李向陽本不想跟他計較,但是這涉及大哥臉麵的事情,也不想低調了。
他直接從內兜裡摸出一遝“大團結”拍到了櫃檯上,“開票吧,把鈴鐺和車鎖帶上,氣筒不要了!”
“碎花的確良”不樂意了,搶過王道龍手裡的票,從兜裡摸出一把錢,也一起拍到了櫃檯上,“再加五塊!這車我們要定了!”
李向陽冇說話,微笑著看向了售貨員——他心裡也做好了一旦對方不公,就找領導投訴的準備。
售貨員放下毛線,一臉詫異的拿起“碎花的確良”拍在櫃檯上的票看了看,隨即皺起眉頭,“彆爭了,你們這票雖然冇問題,但公章不太對!怕是買不了!”
“不可能!”王道龍搶過票,“這是我爸花四十塊從黑市弄的,縣供銷社流出來的票!”
“黑市的票你們也敢信?”售貨員把票放下,拿起李向陽的票看了看,“嗯,冇問題!那我給你開票?”

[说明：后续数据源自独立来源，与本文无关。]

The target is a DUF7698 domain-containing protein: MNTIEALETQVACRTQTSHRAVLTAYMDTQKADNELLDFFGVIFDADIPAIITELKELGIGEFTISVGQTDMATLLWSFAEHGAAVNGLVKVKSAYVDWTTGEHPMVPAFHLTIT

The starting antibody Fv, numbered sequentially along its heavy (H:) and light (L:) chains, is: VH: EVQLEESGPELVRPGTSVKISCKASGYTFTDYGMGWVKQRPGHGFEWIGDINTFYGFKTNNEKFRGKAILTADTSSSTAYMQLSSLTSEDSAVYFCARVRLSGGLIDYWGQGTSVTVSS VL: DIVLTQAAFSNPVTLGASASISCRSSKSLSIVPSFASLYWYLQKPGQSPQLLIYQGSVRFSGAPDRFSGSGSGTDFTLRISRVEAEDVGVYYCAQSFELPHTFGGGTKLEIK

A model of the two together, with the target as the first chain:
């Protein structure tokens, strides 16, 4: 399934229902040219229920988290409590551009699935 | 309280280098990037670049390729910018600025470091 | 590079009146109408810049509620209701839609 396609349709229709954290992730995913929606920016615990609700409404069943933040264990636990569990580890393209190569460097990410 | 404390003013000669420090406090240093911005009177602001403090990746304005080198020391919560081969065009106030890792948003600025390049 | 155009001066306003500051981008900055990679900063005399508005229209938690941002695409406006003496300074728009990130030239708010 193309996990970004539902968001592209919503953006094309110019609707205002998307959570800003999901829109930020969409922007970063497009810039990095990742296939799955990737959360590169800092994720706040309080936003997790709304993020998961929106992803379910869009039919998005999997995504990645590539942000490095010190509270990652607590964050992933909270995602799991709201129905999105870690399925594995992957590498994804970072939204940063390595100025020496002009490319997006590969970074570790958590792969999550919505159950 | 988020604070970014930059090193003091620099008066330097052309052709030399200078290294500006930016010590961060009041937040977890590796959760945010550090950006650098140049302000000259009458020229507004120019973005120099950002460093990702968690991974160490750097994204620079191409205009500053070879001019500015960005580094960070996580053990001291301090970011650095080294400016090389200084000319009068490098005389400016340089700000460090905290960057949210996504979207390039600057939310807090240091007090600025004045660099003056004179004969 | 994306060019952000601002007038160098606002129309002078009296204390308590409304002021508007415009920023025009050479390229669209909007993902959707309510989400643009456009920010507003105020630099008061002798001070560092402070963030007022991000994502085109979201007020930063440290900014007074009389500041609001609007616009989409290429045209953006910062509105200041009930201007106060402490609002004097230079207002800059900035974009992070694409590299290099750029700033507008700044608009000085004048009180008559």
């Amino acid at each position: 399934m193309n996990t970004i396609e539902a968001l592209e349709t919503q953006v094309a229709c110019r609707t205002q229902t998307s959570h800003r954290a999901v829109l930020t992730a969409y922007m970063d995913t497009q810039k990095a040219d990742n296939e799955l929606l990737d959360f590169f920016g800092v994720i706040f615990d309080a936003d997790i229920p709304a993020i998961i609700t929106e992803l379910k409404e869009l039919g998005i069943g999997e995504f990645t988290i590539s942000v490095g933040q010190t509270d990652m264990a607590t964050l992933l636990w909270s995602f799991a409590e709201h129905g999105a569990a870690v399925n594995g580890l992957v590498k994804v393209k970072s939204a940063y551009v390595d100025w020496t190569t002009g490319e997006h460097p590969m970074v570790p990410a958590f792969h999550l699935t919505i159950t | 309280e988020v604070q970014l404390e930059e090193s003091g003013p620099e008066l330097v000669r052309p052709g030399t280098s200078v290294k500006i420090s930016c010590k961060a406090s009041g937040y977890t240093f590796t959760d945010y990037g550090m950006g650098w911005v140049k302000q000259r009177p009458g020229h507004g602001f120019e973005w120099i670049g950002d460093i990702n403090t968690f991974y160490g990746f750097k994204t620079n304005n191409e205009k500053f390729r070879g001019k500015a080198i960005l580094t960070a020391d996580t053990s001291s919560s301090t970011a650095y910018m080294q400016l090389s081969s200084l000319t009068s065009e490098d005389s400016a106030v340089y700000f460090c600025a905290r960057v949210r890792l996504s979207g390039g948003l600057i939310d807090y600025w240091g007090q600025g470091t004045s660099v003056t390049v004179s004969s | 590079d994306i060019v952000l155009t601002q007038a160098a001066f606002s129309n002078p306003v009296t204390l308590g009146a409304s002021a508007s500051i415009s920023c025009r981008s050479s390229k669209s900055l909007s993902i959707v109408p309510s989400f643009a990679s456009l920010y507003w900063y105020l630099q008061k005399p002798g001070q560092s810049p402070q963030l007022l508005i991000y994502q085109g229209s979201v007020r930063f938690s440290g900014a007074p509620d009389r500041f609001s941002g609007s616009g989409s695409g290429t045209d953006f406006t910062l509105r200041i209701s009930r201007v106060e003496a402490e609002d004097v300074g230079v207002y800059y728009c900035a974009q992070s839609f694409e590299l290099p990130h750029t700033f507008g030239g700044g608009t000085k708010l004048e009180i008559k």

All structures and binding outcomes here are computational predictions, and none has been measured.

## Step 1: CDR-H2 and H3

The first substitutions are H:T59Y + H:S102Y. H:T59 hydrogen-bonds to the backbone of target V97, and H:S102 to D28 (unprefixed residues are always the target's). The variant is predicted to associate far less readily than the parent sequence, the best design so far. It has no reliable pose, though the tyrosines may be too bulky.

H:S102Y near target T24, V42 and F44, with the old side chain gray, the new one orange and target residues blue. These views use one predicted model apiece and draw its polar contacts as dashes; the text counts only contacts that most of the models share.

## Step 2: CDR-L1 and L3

王道龍的臉白了,急忙把票遞到售票員麵前,“同誌,你再看看……”
售貨員不為所動,把他的手撥了撥,拿起了票本唰唰地開始寫著。
“碎花的確良”跺著腳罵罵咧咧地走了,王道龍的臉白得像張紙,捏著假票的手指抖個不停。
李向東看看弟弟,再看看那輛自行車,愣在了當場。
直到看到遞過來的鑰匙和發票,他才張開了乾澀的嘴巴,“向……向陽……為了個麵子,咱們冇……冇必要再買個自行車啊!”
李向陽看著哥哥那副難以置信的模樣,心裡挺不是滋味。
他把鑰匙塞進大哥粗糙的手掌裡,用力握了握,“哥!今天把你喊來,就是給你買車的!你比我懂事早,從小到大,一直在照顧我……這是弟弟的心意,你安心拿著!”
看著眼前像是突然長大的弟弟,這個十三四歲開始,為了給家裡省口糧就跟著師傅學篾活,成年後再回家,立馬開始分擔家庭壓力的漢子,流下了滾燙的眼淚。
這一幕引起了供銷社裡其他人的關注,售貨的姑娘看著這兄弟情深的一幕,眼神也柔和了許多。